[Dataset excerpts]
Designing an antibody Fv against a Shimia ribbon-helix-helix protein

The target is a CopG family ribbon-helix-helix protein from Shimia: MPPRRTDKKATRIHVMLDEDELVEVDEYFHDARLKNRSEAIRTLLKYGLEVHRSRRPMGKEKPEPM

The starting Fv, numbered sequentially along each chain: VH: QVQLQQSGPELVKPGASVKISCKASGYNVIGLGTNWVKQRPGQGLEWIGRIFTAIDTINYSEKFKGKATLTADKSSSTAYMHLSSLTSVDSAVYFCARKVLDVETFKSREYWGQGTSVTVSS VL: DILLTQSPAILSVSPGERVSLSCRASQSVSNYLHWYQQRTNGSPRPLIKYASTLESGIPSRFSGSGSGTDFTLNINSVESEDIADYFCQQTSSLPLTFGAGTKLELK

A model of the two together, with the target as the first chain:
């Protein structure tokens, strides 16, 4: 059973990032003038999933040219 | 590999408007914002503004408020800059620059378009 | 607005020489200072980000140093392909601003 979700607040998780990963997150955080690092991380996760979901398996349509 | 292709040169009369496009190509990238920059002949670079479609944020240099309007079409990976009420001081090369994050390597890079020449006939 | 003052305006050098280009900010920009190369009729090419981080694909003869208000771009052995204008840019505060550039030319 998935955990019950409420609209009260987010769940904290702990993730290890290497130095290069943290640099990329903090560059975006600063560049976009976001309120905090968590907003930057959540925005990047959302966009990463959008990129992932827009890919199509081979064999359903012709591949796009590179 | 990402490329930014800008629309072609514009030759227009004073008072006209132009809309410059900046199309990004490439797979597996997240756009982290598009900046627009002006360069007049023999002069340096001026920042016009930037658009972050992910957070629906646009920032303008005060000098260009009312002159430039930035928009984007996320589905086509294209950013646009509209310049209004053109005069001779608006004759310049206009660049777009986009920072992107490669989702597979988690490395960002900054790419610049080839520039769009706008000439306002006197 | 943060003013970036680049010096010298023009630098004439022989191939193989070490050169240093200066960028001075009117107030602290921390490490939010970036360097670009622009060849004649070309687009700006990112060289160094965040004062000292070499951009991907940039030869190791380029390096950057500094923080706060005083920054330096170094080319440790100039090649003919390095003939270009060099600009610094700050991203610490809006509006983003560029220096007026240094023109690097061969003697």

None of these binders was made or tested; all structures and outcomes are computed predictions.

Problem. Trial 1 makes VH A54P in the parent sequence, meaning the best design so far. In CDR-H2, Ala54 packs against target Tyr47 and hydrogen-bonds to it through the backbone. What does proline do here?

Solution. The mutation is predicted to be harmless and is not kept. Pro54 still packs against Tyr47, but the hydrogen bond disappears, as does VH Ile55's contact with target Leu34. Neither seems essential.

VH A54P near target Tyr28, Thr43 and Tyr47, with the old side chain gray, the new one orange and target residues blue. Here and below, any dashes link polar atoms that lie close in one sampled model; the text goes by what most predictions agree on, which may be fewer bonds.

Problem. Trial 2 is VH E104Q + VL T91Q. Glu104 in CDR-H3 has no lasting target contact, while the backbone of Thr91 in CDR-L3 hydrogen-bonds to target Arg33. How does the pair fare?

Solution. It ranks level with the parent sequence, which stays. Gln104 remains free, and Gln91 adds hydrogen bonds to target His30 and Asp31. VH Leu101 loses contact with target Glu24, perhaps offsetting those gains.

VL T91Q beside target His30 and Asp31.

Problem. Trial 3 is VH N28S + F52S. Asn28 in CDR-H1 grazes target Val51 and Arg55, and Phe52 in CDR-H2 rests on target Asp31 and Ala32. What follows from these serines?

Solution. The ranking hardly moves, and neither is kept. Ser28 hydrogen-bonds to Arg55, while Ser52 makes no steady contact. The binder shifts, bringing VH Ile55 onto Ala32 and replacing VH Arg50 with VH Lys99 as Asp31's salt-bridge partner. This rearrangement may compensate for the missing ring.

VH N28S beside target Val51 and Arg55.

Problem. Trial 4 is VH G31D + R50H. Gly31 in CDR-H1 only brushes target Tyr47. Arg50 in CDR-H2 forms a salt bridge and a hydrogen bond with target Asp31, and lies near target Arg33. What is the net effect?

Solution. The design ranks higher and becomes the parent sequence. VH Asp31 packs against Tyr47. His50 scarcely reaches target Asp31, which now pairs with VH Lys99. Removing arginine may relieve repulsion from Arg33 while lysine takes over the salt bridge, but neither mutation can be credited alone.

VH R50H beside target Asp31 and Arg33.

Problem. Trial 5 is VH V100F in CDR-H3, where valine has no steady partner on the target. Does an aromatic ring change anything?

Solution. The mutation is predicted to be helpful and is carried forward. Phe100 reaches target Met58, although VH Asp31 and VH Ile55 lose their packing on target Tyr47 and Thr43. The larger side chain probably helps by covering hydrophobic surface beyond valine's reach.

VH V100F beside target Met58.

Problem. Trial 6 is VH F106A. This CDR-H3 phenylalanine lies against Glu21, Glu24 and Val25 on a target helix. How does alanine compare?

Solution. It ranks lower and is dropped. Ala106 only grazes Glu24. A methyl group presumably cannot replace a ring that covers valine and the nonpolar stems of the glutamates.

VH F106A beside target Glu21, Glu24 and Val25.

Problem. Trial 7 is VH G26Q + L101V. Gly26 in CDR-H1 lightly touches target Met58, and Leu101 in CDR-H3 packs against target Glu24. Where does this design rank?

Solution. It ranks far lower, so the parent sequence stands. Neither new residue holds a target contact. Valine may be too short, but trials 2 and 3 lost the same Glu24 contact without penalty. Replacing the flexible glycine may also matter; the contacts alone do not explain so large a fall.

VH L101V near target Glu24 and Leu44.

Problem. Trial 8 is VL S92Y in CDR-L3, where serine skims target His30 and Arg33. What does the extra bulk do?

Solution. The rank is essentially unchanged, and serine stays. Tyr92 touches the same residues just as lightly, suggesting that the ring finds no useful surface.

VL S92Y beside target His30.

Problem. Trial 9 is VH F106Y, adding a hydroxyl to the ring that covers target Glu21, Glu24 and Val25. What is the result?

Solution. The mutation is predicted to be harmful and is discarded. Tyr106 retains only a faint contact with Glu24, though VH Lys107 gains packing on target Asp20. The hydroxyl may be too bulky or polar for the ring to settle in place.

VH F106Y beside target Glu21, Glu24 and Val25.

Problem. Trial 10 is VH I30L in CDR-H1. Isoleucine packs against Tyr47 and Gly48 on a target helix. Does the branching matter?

**PROBLEM DESCRIPTION**:
Reproduce every line above containing "from".

**ANSWER TO THIS EXERCISE**:
The target is a CopG family ribbon-helix-helix protein from Shimia: MPPRRTDKKATRIHVMLDEDELVEVDEYFHDARLKNRSEAIRTLLKYGLEVHRSRRPMGKEKPEPM
Problem. Trial 3 is VH N28S + F52S. Asn28 in CDR-H1 grazes target Val51 and Arg55, and Phe52 in CDR-H2 rests on target Asp31 and Ala32. What follows from these serines?
Solution. The design ranks higher and becomes the parent sequence. VH Asp31 packs against Tyr47. His50 scarcely reaches target Asp31, which now pairs with VH Lys99. Removing arginine may relieve repulsion from Arg33 while lysine takes over the salt bridge, but neither mutation can be credited alone.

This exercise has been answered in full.